### DATASET ENTRIES ###

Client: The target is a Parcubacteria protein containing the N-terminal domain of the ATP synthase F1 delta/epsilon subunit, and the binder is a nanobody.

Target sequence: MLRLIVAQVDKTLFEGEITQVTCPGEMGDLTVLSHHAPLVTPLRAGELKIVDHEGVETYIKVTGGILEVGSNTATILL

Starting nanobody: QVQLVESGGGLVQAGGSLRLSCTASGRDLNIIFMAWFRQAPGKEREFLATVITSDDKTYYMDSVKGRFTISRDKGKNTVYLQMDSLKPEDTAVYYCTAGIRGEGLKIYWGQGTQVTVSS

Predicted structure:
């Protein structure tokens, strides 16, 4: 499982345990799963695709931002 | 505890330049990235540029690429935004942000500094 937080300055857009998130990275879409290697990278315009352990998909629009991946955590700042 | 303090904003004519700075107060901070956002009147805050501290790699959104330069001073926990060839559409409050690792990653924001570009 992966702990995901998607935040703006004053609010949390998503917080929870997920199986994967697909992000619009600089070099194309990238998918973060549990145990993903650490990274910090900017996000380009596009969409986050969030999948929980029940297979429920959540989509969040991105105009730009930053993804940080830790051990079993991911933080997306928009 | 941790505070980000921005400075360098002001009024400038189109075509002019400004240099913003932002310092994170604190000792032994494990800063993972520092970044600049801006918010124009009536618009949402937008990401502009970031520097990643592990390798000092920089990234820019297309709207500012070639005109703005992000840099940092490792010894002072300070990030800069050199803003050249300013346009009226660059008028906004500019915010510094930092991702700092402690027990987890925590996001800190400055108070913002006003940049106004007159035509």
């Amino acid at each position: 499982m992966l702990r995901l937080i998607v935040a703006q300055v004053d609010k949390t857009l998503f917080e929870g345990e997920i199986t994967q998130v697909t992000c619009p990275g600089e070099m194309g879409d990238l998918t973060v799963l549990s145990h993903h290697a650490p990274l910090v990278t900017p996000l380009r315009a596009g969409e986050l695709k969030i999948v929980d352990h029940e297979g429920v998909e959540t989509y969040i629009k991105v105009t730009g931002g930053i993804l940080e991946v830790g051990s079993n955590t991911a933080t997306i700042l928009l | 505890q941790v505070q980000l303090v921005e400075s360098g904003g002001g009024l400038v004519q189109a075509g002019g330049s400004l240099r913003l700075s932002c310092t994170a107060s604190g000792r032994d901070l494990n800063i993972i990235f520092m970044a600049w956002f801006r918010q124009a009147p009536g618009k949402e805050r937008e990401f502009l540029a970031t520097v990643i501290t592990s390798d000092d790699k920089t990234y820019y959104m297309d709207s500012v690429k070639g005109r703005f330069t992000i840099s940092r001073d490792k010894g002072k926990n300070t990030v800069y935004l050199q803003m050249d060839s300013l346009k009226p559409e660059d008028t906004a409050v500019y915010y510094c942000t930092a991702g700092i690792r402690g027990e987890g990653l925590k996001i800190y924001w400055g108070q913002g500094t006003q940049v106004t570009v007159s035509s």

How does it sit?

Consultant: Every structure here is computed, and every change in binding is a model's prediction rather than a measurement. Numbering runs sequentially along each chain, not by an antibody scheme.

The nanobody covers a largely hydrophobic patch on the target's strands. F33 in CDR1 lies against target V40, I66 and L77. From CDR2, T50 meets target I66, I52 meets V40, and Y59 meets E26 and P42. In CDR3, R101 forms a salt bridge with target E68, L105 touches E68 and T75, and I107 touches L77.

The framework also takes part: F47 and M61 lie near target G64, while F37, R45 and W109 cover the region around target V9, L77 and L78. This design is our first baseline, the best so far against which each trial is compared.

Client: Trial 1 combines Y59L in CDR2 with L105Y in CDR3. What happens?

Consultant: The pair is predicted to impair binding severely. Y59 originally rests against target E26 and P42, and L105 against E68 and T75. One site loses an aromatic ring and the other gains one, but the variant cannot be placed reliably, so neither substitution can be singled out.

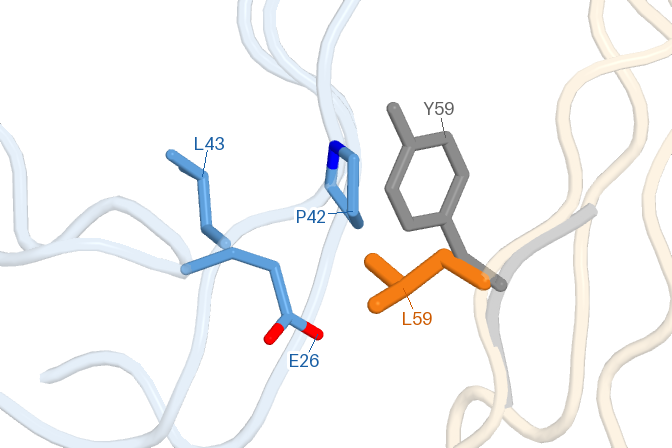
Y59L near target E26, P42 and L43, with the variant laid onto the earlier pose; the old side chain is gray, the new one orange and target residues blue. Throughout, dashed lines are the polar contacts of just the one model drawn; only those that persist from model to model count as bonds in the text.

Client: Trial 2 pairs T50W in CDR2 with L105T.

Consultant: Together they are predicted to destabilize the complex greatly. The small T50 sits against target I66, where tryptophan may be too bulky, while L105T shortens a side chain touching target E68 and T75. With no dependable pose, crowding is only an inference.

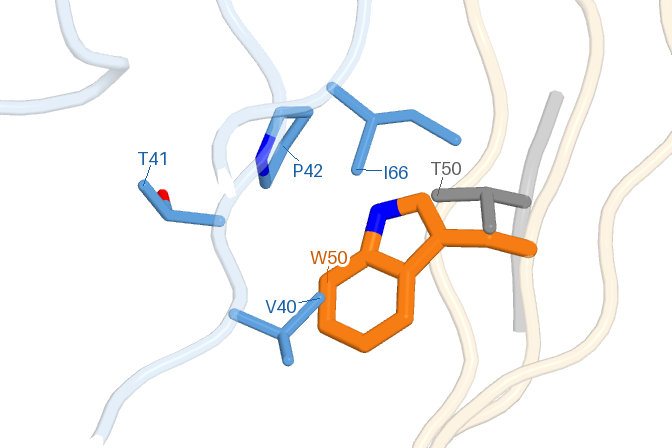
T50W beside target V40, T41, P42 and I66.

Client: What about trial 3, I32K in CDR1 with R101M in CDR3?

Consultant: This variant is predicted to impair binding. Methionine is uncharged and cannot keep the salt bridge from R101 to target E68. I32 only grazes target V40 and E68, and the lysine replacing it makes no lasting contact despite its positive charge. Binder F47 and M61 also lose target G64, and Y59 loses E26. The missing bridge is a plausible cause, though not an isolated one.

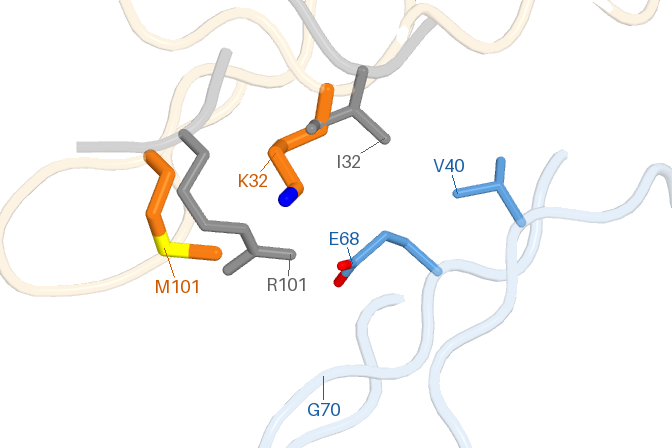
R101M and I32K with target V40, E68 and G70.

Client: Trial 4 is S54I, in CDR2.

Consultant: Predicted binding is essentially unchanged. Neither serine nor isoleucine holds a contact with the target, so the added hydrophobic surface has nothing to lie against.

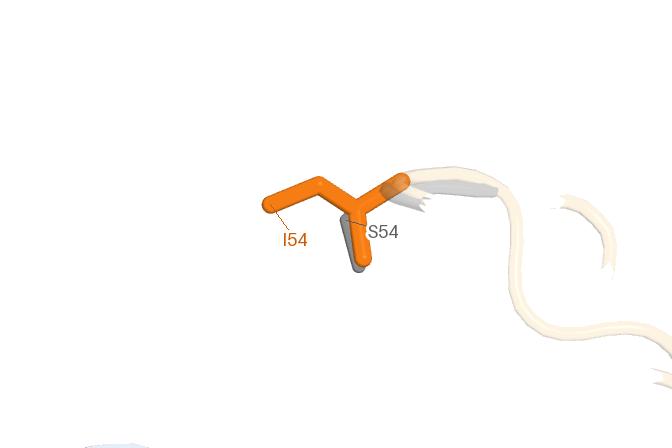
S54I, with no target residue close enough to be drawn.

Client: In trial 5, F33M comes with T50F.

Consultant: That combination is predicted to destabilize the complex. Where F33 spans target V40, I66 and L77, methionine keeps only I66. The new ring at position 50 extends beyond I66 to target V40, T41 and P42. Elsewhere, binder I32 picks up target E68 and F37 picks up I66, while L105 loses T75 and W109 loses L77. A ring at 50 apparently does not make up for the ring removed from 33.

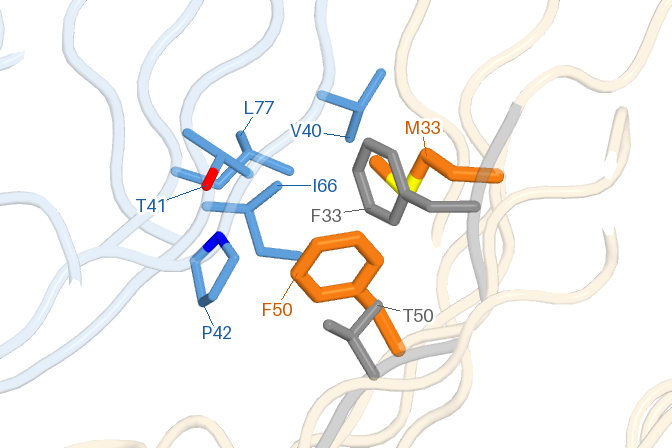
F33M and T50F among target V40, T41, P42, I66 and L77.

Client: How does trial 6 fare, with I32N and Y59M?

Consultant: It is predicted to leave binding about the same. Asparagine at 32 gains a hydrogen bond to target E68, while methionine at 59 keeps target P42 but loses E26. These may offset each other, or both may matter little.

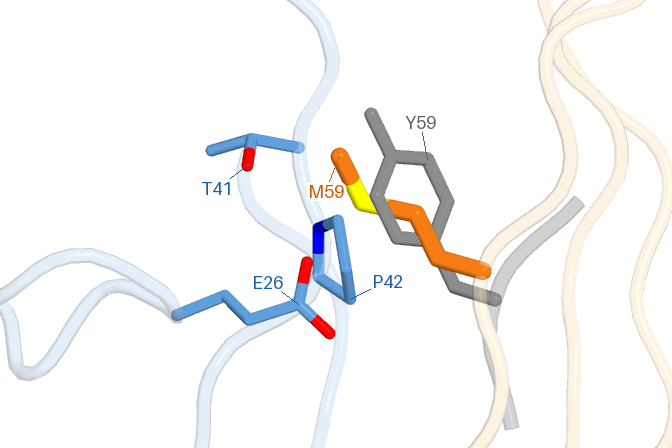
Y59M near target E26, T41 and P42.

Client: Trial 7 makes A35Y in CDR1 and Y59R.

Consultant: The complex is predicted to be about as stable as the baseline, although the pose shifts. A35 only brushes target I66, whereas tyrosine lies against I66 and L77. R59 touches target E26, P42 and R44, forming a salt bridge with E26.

###

▶ **ACTION ITEM**: Your answer should be the lines above that contain the word "What", copied out.

▶ **SOLVED PROBLEM**:
Client: Trial 1 combines Y59L in CDR2 with L105Y in CDR3. What happens?
Client: What about trial 3, I32K in CDR1 with R101M in CDR3?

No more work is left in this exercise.